I am currently working on building up a glibc-2.1 based distribution. To
date I have never built a distribution across libc versions - they have all
been libc5 based. Now, I have the problem of conflicting libraries.
I figured the easiest way to keep the different library versions seperate
was to build a cross-compiling environment for GNU Libc 2.1 based Linux.
So, I went about building a cross-development environment - I compiled
binutils-2.9.1.0.21, egcs-1.1.2, and glibc-2.1 exactly as if I was building
an environment to host Hurd (my last venture; it failed, btw). Binutils
and egcs were configured with --build/--host=i586-pc-linux-gnulibc and
--target=i586-pc-linux-gnu. Glibc 2.1 was compiled with
--build-i586-pc-linux-gnulibc1 and --host/--target=i586-pc-linux-gnu.
These builds went well, and I came out of the other side with what seemed
like a perfect cross-development environment.

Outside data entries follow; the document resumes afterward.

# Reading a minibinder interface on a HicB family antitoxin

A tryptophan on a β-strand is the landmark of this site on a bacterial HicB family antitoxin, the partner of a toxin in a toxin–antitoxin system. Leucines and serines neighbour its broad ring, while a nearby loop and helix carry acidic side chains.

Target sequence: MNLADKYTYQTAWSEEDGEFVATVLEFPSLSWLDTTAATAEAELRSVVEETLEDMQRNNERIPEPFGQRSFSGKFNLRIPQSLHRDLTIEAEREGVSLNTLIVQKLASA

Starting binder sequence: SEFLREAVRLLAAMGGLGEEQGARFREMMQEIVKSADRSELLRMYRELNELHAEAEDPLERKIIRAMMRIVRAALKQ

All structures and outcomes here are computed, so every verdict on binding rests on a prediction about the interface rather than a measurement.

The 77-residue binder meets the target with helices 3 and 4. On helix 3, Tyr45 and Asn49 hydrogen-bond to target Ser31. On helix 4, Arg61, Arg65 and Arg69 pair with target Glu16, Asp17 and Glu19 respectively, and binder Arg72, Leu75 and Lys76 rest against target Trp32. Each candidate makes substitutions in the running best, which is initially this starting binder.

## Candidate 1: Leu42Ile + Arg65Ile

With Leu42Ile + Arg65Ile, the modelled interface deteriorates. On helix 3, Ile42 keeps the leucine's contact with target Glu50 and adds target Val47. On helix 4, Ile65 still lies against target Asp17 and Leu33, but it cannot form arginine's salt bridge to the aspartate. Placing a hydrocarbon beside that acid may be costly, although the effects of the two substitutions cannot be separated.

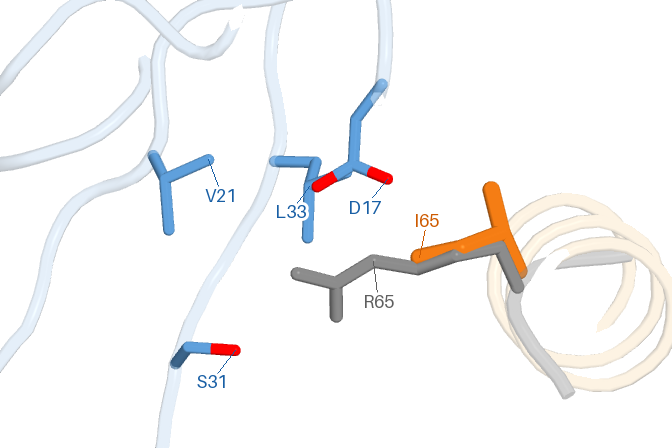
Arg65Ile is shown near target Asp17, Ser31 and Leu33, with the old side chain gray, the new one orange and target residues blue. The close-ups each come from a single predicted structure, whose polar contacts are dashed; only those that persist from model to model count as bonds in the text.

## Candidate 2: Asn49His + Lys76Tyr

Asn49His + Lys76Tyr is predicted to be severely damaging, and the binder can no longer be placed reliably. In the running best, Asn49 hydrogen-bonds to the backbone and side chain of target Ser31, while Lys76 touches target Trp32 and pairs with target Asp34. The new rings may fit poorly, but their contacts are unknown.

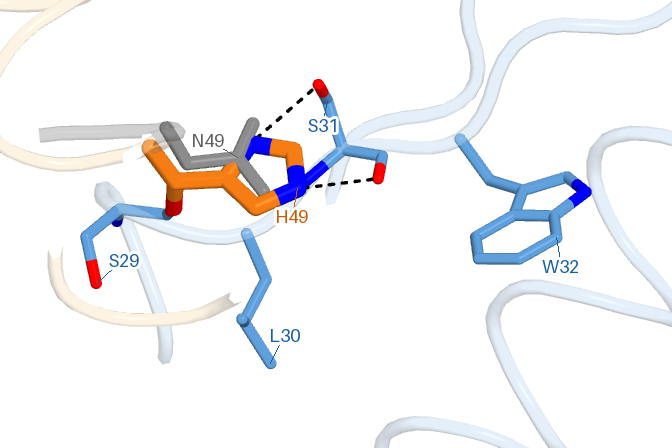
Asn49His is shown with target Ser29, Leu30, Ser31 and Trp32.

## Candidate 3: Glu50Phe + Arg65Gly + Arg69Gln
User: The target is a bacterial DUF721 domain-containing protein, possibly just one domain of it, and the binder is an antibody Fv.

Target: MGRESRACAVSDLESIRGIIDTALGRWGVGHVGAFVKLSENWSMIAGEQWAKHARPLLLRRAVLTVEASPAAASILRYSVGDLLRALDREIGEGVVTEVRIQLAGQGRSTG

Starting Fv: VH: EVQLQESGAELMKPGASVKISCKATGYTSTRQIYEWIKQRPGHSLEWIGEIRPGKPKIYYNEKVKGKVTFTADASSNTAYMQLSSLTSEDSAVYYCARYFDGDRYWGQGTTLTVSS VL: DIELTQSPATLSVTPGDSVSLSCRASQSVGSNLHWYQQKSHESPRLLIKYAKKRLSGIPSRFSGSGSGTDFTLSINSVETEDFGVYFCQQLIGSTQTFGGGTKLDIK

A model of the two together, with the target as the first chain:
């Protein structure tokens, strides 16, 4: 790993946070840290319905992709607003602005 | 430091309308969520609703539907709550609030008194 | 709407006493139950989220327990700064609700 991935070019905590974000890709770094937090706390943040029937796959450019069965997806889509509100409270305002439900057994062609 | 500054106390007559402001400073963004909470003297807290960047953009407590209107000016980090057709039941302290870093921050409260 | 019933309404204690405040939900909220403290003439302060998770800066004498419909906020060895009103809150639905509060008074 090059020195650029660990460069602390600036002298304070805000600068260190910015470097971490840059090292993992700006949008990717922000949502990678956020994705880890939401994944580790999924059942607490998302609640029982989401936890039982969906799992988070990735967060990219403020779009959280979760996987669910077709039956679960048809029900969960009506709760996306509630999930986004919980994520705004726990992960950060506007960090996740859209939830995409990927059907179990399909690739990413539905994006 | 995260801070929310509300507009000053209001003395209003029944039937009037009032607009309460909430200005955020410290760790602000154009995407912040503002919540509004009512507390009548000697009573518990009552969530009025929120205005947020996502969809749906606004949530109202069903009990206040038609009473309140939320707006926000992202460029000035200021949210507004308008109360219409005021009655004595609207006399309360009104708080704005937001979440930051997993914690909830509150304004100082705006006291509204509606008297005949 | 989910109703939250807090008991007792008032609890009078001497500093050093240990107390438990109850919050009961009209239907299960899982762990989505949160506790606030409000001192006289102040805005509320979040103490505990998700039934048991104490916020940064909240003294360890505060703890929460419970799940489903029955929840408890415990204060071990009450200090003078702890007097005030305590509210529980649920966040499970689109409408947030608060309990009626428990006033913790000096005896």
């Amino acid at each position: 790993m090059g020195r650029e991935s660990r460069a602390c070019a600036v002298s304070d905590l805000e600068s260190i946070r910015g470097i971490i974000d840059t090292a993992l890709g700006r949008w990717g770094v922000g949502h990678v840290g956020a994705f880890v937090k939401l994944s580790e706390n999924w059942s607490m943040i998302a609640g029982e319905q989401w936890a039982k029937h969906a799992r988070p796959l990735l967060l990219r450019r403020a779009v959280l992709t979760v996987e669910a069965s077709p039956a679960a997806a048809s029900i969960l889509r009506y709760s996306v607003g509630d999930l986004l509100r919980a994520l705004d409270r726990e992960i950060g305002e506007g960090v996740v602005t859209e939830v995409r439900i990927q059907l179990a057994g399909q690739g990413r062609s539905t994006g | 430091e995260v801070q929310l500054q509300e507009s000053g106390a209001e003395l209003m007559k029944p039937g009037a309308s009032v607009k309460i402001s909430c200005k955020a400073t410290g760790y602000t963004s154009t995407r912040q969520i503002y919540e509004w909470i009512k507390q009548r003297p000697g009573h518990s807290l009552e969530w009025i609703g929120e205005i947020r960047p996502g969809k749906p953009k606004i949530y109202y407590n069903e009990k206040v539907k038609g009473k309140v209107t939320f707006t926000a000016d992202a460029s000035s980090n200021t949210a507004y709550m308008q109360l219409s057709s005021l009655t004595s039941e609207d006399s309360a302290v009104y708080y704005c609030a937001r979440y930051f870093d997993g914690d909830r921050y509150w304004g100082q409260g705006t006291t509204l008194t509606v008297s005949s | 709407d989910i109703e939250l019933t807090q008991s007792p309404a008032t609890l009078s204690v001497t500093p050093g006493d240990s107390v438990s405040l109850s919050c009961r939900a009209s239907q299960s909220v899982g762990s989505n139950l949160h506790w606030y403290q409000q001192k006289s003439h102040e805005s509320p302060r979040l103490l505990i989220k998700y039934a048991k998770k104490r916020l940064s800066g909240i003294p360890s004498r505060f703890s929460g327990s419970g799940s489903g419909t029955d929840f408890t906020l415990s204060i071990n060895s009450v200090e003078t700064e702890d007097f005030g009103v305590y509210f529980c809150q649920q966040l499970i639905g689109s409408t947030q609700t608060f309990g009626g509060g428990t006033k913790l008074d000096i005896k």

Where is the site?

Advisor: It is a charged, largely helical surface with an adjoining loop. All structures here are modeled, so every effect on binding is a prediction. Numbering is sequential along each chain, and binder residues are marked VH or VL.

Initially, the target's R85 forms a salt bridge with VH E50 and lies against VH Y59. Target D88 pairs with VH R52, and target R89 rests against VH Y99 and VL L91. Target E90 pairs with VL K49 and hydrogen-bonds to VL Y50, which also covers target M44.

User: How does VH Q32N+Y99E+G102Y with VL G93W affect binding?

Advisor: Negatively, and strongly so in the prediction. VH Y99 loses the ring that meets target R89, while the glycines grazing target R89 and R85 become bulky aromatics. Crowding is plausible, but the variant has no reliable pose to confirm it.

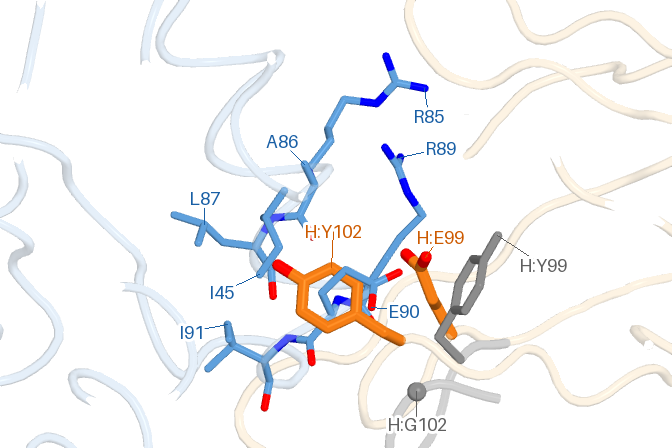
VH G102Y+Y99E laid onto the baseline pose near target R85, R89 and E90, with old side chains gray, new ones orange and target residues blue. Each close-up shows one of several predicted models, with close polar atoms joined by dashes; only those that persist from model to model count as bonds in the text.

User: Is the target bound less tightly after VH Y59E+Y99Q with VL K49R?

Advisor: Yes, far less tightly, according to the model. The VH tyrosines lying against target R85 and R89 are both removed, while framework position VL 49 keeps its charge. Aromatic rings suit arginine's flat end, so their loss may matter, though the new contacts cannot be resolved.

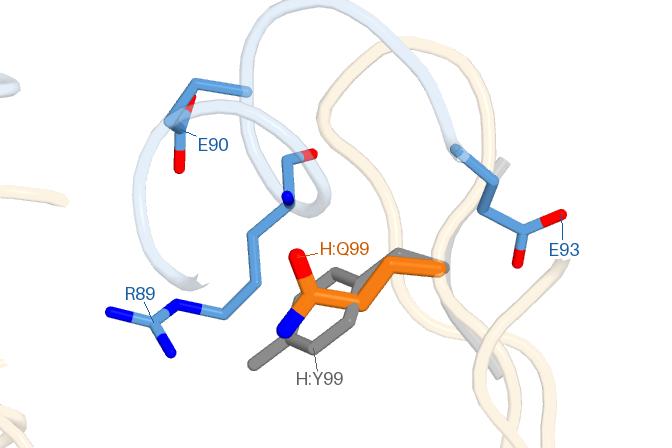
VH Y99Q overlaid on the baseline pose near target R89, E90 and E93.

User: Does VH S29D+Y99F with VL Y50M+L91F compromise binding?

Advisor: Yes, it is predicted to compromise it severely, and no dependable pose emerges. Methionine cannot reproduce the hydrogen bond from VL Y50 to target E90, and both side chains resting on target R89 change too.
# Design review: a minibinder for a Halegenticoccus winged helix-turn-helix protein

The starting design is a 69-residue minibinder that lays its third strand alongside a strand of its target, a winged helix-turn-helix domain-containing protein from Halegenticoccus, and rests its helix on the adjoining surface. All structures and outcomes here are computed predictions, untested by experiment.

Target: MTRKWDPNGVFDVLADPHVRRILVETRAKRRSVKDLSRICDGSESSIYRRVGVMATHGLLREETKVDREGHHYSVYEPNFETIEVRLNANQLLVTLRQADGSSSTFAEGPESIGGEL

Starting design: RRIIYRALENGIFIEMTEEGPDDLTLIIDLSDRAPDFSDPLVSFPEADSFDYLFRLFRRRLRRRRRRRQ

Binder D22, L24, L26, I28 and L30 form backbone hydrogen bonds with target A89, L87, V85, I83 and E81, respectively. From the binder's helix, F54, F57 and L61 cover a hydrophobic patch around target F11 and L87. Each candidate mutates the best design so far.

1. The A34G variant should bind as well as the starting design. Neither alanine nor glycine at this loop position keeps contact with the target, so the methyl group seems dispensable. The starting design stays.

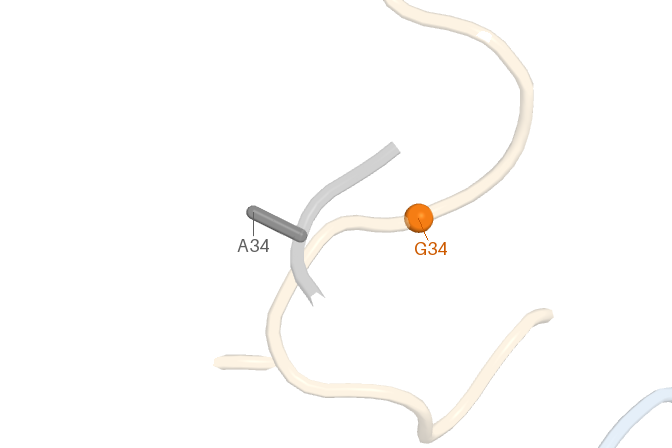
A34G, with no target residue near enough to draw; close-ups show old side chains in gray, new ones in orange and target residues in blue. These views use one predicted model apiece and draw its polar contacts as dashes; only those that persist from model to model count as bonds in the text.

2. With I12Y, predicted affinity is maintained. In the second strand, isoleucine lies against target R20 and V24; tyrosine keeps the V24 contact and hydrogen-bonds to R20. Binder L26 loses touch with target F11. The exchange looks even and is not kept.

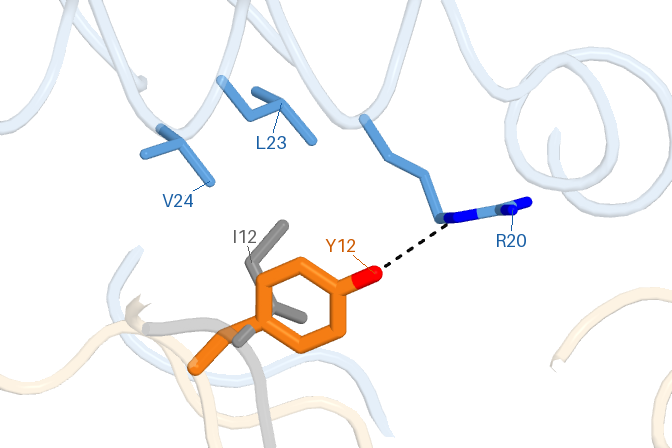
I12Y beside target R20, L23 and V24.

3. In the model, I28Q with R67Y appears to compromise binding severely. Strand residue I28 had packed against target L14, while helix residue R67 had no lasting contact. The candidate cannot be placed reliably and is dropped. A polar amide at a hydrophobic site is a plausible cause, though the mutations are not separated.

So I picked out a little package to test this out. I built make-3.77,
once with a * configure line, and once with i586-pc-linux-gnu as the
host. This worked great. The first configure got me a make linked to
libc.so.5 and ld-linux.so.1, while the second one scored me a make linked
to libc.so.6 and ld-linux.so.2. For the next test I grabbed the bash
source. Every combination of configure commands and setting CC would
produce a binary linked to libc.so.5/ld-linux.so.1. The big problem here,
was every time my system was identified as i586-pc-linux-gnu! Are these
two target names too similar for configure to differentiate? Why did this
setup work really well during the build of my environment and why did it
not work after it was done? Is this intended autoconf behavior?